Мама и Курт пошли в полицию. Они обя­заны сообщить о возвращении Ильзы. Оба они очень нервничали, когда собирались туда идти. Мама – я отчетливо это слыша­ла – сказала Курту, что она боится – ведь настоящий разворот событий начнется только сейчас. Курт в ответ вздохнул.

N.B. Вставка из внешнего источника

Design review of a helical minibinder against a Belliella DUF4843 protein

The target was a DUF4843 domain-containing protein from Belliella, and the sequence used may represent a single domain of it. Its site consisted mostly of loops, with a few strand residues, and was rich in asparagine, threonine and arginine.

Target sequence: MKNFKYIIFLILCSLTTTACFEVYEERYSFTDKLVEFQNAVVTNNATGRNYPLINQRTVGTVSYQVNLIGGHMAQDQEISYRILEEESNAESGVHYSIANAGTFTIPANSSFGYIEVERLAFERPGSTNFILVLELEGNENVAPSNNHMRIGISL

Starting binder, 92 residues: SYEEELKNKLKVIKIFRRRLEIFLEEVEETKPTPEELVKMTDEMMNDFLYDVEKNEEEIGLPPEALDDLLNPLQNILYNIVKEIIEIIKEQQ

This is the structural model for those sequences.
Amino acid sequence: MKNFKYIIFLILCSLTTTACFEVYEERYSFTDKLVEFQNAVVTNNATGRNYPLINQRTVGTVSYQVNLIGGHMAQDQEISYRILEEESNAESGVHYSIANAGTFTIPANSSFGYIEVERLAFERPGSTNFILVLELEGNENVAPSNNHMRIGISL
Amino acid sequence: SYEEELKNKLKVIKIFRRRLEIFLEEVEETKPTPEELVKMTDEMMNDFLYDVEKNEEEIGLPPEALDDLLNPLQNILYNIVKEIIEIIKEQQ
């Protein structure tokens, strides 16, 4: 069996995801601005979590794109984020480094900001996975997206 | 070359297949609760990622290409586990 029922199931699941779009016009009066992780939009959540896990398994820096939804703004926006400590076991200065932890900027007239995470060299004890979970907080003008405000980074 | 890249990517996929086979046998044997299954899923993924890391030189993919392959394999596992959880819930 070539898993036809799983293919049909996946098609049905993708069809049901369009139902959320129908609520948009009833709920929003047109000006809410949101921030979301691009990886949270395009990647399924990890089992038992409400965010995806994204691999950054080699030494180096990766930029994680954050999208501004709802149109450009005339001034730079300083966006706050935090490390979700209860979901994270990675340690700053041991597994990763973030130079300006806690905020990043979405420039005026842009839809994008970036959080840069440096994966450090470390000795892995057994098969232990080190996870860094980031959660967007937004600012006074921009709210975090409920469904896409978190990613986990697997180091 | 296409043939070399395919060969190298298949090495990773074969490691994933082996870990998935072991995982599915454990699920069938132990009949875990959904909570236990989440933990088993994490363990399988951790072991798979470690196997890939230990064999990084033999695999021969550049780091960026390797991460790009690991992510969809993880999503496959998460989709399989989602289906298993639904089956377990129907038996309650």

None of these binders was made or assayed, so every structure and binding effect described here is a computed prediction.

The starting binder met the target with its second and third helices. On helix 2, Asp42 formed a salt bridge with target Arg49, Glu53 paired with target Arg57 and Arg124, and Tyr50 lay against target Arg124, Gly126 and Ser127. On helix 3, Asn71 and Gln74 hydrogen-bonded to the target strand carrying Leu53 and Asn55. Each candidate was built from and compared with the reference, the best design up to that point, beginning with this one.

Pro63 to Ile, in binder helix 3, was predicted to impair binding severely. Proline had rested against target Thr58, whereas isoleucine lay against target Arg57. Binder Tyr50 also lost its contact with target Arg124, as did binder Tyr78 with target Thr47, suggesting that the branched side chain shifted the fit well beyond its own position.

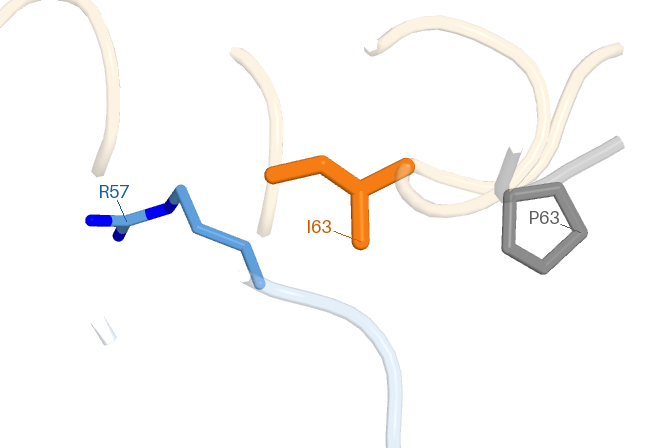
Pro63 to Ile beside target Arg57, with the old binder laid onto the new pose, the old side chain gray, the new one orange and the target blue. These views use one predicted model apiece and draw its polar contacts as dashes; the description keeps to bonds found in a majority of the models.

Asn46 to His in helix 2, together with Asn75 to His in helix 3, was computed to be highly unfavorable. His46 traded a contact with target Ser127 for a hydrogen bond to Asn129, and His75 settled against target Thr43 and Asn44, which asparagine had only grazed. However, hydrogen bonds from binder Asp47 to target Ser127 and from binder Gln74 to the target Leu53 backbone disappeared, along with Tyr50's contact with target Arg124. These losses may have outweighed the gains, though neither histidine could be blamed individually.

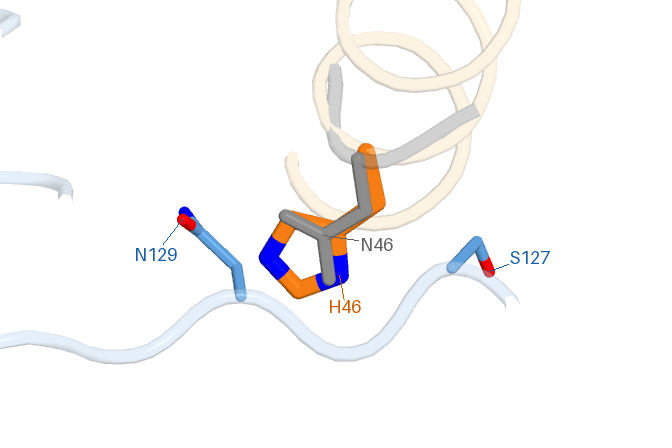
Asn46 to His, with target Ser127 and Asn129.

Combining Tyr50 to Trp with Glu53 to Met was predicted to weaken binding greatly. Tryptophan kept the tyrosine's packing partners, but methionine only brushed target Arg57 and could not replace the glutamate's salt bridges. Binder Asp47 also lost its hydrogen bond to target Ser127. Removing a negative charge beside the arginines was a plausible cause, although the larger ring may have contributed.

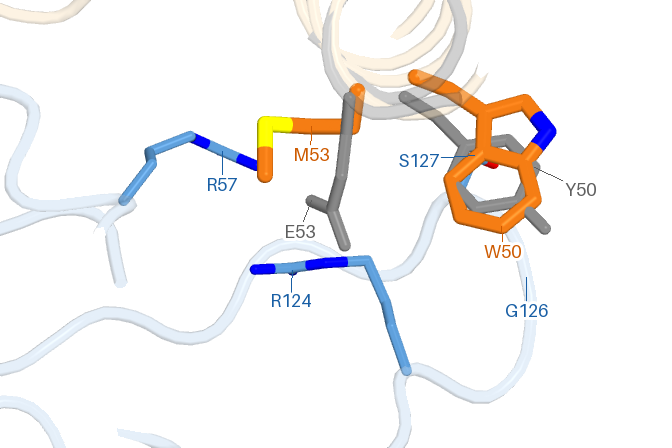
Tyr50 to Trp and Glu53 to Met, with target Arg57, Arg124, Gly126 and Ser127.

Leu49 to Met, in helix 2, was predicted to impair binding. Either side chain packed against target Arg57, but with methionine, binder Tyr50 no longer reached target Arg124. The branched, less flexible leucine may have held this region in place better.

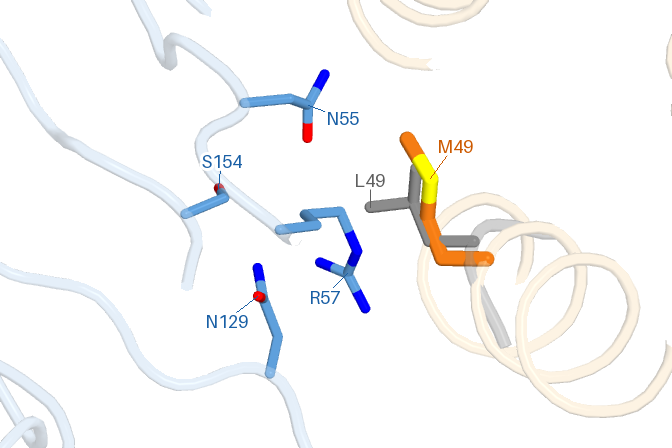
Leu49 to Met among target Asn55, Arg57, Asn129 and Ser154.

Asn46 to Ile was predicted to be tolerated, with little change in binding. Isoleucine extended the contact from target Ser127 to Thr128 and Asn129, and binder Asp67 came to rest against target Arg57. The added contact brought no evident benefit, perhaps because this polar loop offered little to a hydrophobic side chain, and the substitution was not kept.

– «Добрый день, господин комиссар, – сказал он, – дочь вернулась. Разорвите, пожалуйста, наше заявление и закройте дело!» Нет, это не пройдет! Этого им недостаточно! Будет процесс, сказал он. Молодой чело­век в белом замшевом пальто попадет на скамью подсудимых, поскольку Ильза несовершеннолетняя. И все это будет крайне неприятно. Мама стала причитать, что она бы убила этого типа. Сперва он привязывает­ся к ее дочери, а потом вообще пытается улизнуть. «Подонок!» – кричала она. Дело в том, что этот тип в самом деле хотел улизнуть. После того как трактирщик позвонил ему и он узнал, что Ильза еще такая малень­кая и что она ему все наврала, он довез ее до границы и оставил там одну в ресторане. Очевидно, он не хотел встречаться с Куртом и с мамой.

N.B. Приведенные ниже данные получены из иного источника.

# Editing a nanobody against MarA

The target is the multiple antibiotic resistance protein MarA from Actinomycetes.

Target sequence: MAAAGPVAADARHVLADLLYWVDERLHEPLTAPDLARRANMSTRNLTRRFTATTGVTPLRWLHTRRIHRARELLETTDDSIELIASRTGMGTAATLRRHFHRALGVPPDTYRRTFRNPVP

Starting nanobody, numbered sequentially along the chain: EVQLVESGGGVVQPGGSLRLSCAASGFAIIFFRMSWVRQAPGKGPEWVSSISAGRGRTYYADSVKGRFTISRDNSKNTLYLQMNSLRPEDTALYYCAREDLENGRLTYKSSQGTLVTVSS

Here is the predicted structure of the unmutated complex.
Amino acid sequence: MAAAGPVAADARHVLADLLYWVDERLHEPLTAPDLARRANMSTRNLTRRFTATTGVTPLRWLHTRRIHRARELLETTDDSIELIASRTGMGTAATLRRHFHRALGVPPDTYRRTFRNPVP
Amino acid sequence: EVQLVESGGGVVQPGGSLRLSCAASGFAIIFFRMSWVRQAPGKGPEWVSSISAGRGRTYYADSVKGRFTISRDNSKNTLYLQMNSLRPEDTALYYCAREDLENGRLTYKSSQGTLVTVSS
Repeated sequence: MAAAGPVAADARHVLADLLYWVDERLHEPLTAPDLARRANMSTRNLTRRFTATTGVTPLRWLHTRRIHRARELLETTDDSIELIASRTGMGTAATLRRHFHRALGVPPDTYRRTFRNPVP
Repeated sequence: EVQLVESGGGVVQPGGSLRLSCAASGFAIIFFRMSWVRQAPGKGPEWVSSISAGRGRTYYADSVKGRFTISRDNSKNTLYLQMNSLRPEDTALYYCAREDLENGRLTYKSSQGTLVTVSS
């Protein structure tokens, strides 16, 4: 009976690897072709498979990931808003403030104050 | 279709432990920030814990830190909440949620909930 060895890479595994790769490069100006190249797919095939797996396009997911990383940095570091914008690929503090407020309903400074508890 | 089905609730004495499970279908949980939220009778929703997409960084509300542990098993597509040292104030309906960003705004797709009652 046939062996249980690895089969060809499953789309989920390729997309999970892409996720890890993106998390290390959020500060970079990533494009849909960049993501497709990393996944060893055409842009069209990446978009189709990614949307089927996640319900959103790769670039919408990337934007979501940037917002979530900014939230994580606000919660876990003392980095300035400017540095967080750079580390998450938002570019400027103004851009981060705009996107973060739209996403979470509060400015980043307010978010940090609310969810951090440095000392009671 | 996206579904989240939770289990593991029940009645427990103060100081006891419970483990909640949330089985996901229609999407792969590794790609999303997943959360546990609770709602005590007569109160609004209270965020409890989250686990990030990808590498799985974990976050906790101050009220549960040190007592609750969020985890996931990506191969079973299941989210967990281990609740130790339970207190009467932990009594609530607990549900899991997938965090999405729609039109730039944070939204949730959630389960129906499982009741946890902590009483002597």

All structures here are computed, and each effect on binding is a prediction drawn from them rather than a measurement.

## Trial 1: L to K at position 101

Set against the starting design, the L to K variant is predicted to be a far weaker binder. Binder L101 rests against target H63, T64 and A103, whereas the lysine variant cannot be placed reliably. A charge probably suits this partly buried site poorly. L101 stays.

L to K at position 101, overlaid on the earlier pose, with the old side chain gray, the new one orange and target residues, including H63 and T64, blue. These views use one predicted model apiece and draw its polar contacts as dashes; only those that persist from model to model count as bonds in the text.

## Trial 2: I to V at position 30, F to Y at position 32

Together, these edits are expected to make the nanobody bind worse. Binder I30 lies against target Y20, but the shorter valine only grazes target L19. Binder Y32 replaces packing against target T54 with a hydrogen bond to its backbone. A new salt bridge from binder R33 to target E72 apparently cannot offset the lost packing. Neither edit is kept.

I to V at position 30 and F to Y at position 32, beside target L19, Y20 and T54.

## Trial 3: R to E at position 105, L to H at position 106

Прежде чем пойти в полицию, мама и Курт говорили еще про то, отправлять ли Ильзу в приют для трудновоспитуемых. Курт был против. А мама – за. Курт обвинял маму, что она просто хочет уйти от ответственности. А мама утверждала, что она тут вообще не име­ет права решать, потому что опекун Ильзы – папа. Он и должен это решать. Тут Курт зло рассмеялся и сказал, что это просто анекдот – человек, который меньше всех озабочен судьбою Ильзы, которому нет до нее вооб­ще никакого дела, – он ее опекун! Мама от­ветила, что это не ее вина, тут виноват закон.

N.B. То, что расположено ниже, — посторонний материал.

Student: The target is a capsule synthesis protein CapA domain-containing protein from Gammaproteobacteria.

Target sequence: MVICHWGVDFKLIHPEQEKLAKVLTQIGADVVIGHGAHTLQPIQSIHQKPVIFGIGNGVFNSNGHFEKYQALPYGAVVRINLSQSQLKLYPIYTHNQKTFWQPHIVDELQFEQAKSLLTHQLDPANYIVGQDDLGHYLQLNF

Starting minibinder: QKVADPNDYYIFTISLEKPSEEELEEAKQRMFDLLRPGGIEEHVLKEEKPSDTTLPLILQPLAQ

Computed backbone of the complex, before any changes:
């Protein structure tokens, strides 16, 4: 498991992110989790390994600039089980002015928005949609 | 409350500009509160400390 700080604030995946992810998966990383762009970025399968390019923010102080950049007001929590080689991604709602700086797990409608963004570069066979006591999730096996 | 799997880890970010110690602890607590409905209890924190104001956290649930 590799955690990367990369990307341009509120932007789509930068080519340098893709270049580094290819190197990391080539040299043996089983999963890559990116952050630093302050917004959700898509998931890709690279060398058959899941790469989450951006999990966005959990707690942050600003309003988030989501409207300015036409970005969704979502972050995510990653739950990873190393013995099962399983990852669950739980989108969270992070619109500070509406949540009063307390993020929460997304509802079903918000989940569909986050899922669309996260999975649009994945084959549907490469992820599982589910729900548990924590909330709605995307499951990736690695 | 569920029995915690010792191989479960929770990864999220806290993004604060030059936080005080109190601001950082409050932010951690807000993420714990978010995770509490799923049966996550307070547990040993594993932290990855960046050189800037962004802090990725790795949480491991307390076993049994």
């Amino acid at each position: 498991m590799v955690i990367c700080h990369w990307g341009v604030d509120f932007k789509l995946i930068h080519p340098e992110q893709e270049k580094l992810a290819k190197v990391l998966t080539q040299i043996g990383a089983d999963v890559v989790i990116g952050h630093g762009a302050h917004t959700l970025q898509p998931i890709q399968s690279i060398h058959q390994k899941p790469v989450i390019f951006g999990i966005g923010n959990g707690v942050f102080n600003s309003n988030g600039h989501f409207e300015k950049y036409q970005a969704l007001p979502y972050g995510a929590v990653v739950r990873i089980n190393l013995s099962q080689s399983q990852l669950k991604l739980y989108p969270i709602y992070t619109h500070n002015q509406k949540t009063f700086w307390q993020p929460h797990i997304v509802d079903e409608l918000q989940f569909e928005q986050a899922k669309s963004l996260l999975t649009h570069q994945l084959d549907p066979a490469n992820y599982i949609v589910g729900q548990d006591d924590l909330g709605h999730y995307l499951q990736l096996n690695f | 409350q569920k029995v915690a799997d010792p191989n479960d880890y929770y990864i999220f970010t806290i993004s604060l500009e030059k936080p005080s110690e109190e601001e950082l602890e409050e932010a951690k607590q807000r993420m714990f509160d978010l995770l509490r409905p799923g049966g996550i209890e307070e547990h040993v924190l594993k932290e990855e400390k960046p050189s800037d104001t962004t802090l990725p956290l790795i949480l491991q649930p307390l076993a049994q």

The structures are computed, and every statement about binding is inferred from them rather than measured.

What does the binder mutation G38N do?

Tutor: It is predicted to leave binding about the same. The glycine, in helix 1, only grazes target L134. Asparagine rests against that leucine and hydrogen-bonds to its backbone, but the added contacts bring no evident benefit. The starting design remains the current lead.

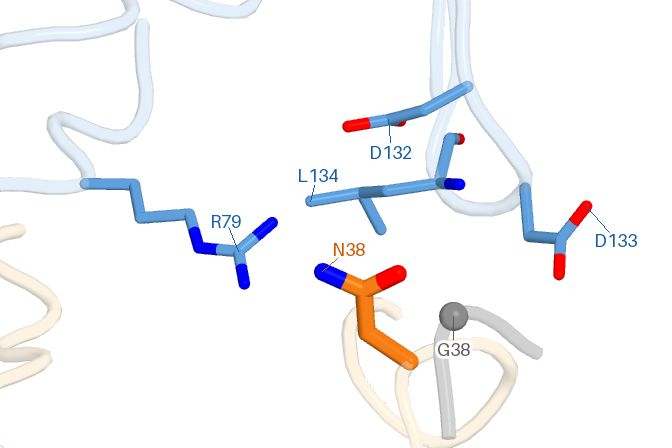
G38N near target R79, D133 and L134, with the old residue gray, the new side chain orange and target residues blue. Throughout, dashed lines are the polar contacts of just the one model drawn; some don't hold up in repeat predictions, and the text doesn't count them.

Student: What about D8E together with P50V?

Пальцы с фиолетовыми ногтями зашеве­лились. Я тихонько позвала:

– Ильза!

Но она не двигалась.

Наверно, она все-таки спит, наверно, она устала. Сегодня ночью она говорила со мной очень долго, до рассвета. Она хотела мне все объяснить. Брат трактирщика, объясняла она,– это кузен Амрай, и она уже правда вместе с Амрай ехала в Лондон, но по дороге они потеряли билеты, и потому Амрай позво­нила своему кузену. И тогда кузен за ними заехал. И он подыскал им даже гораздо лучшее место, чем место воспитательницы двоих детей в какой-то английской семье. В Риме. У одного графа. Во дворце. Его жена художник-модельер.